Let's see the evidence: A 2013 study out of Massachusetts General Hospital surveyed 400 healthy men between 20 and 50 years of age. They were given drugs designed to lower testosterone levels.
It took different doses for different men (implying every man's level is different). Regardless, after a few weeks, the men were noticeably leaner and weaker. Some even had difficulty with the leg press when they hadn't before.
Not on a diet and getting skinny? See a doctor.
Researchers working for the Archives of General Psychology analyzed the medical records of 278 men over two years. These men had no prior diagnosis of depression and were otherwise healthy. The subjects ranged from men having high to low levels of testosterone.
At the end of the study, men with low testosterone were four times as likely to be diagnosed with clinical depression.
Many factors contribute to depression, and low testosterone could be one.
Though it isn't a direct cause, it could be a catalyst. When you consider everything else we've discussed, it isn't surprising that depression comes next.
8. Feeling Tired All The Time
Like depression, fatigue is the culmination of all the factors attributed to low testosterone.
If you constantly have to deal with hair loss, low sex drive, sudden loss of muscle… it's going to wear you down.
9. Bad Memory
We know that memory declines as you age – and so does testosterone.
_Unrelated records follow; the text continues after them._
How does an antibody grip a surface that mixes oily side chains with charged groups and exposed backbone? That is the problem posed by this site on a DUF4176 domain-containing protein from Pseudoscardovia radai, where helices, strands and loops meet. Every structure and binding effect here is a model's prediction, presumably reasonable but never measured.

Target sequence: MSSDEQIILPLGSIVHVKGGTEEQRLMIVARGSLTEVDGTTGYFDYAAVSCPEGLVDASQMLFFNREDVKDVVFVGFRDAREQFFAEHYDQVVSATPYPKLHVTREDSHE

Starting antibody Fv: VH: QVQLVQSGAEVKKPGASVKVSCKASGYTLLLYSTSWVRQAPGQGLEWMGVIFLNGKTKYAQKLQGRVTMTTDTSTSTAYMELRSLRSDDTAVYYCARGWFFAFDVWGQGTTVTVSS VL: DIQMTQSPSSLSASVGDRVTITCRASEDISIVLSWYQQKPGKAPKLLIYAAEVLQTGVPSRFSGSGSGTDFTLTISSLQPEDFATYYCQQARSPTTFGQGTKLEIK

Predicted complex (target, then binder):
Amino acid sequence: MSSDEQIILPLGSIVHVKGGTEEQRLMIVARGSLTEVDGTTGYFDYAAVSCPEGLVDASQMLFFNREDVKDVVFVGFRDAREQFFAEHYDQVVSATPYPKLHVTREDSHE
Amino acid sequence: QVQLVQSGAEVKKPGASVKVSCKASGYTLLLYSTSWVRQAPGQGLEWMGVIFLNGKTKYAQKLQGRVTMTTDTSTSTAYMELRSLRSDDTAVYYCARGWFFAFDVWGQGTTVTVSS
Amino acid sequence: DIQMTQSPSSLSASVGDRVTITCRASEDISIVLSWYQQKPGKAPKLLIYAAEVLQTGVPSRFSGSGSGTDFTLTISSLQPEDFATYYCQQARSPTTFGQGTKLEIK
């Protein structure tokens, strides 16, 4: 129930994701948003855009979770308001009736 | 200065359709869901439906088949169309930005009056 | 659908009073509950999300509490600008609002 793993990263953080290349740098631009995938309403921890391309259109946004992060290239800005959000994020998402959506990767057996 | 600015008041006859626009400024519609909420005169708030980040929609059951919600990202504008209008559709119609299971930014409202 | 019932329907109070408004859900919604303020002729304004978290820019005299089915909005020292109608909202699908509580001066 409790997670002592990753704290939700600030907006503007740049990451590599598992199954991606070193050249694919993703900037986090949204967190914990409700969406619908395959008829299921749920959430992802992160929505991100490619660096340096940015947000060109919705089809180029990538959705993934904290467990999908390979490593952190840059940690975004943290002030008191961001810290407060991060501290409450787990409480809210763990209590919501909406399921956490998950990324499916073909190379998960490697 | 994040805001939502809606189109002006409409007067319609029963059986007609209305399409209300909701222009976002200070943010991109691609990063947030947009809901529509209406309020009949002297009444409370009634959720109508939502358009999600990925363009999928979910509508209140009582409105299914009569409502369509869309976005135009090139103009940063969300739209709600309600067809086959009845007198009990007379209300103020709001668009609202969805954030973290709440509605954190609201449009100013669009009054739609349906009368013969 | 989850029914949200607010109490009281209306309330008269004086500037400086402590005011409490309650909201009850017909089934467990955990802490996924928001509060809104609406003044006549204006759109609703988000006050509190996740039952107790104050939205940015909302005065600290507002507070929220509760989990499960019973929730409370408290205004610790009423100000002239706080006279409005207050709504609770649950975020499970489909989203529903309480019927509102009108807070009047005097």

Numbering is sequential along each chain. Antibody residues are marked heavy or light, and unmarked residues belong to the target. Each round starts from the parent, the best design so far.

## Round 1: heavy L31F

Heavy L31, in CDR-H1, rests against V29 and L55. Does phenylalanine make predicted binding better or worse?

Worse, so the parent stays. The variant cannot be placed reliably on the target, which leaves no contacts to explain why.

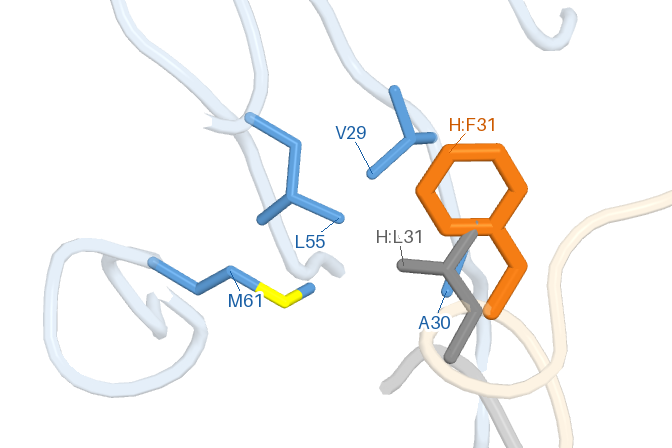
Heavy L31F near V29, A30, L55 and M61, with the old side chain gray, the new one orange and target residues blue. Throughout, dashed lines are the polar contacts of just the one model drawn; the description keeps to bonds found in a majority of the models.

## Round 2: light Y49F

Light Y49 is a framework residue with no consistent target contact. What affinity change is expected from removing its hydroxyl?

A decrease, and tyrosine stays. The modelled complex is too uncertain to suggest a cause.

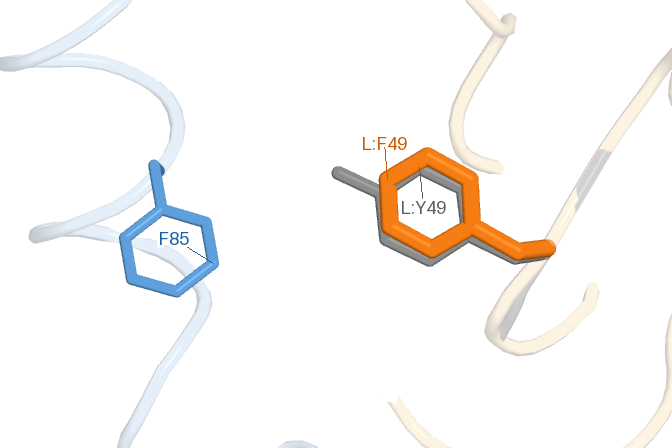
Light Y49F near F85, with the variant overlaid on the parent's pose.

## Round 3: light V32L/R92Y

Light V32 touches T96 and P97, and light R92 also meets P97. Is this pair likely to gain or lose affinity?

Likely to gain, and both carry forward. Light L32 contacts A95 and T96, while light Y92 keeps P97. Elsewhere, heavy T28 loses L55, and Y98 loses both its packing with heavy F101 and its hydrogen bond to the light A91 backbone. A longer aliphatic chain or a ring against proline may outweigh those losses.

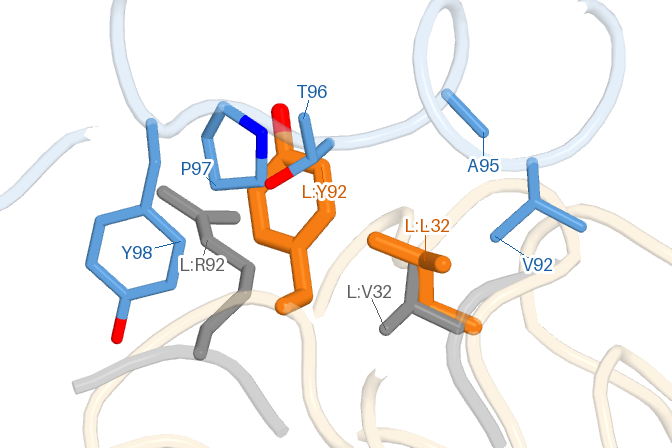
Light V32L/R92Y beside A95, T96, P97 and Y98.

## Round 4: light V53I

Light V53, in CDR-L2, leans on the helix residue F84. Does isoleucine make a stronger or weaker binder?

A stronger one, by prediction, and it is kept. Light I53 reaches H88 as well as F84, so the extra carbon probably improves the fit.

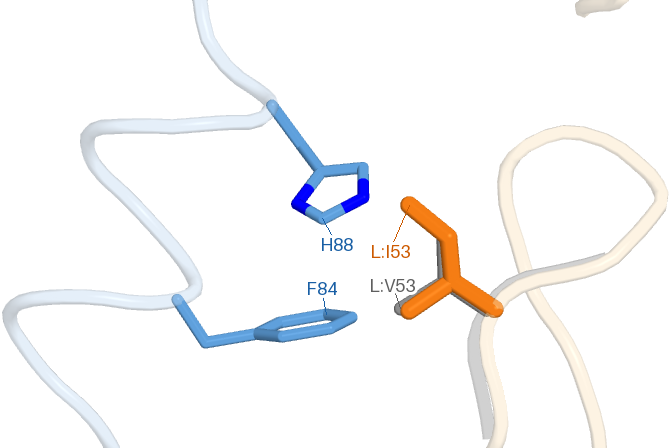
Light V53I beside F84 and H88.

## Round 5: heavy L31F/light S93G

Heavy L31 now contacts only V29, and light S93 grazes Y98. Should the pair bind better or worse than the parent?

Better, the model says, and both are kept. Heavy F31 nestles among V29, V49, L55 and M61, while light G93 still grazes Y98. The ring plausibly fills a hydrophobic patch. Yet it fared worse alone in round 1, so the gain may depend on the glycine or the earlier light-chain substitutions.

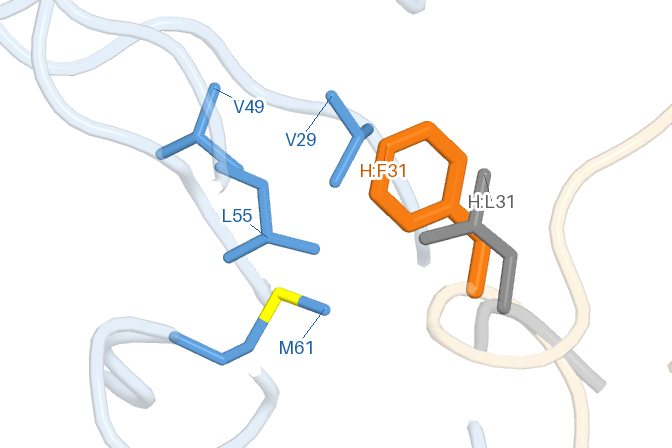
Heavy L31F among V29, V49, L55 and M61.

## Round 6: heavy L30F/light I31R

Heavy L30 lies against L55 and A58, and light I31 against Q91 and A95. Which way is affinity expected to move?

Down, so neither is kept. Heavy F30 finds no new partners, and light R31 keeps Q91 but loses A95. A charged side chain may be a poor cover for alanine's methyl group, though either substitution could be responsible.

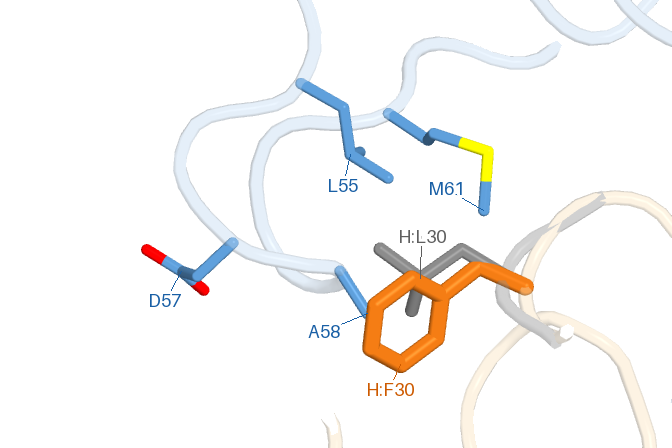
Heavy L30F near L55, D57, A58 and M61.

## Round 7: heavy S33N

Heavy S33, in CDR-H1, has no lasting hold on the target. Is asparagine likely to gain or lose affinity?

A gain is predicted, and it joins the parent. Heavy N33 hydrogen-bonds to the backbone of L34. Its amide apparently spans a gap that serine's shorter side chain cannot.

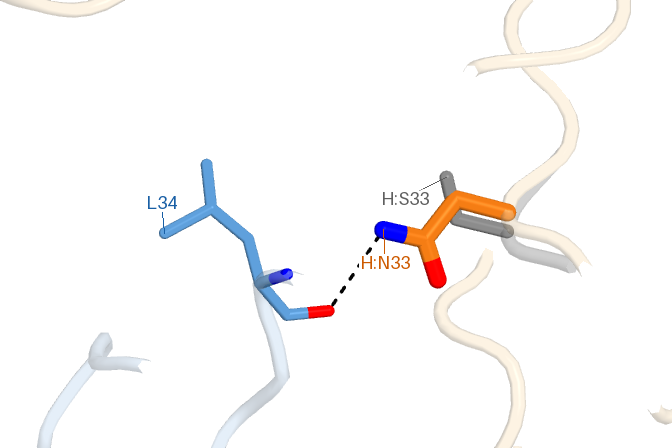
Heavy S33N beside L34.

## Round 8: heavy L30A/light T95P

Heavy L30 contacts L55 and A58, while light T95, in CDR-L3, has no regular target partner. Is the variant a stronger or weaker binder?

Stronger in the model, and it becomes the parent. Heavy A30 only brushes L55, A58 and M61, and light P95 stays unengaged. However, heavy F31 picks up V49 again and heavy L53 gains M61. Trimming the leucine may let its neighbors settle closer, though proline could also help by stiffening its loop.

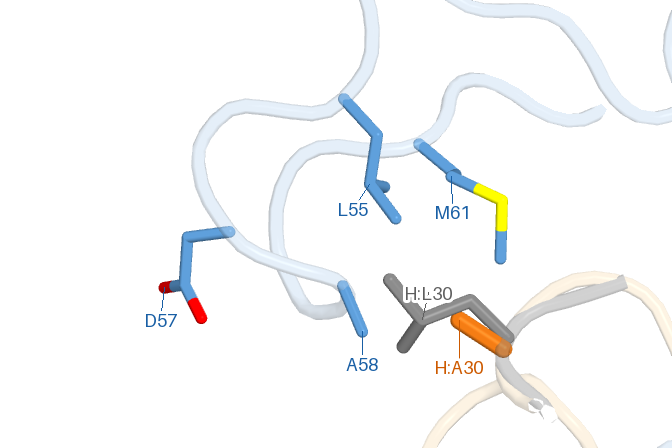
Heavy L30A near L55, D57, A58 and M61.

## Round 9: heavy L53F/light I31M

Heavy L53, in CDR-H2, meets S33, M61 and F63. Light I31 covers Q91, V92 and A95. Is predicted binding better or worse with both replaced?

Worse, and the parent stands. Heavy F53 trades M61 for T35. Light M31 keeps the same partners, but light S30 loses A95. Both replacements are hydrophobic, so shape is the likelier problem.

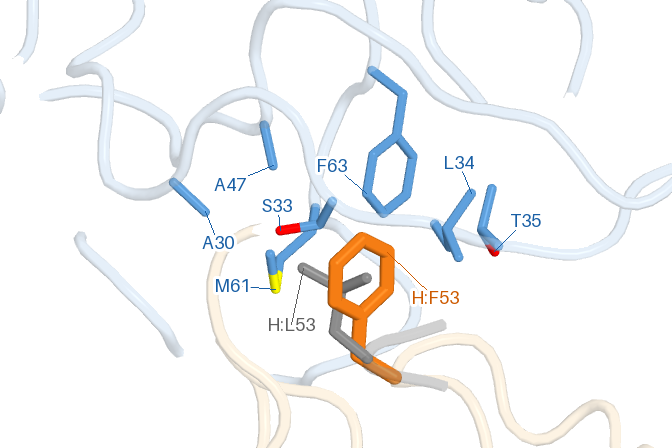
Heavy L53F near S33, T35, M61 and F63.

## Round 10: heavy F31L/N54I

Is it just a coincidence?
Higher testosterone levels in midlife have been linked to better-preserved brain tissue. In older men, higher testosterone is linked with better performance in cognitive exams.
The Harvard Medical Journal noted that this could mean that testosterone supplements can help older men retain memory.
Osteoporosis is a medical condition in which bones get brittle and are prone to breaking. It usually results from a loss of tissue prompted by hormonal changes or calcium/Vitamin D deficiency.
Osteoporosis in men usually has to do with low testosterone.
How does testosterone figure in? It's converted into estradiol in the bones. This helps mitigate bone absorption and retain mass. Hypogonadal men (men with dysfunctional testicles) are documented to be at a higher risk for Osteoporosis.
Summary – Low Testosterone
- No morning wood
- Smaller balls
- Low sperm count
- Poor sex drive
- Losing hair
- Muscle loss
- Feeling tired all the time
- Bad memory
Low testosterone is a serious condition. One that can lead to men having one (or several) equally dangerous symptoms. Keep an eye on these, gentlemen. It's for your own good!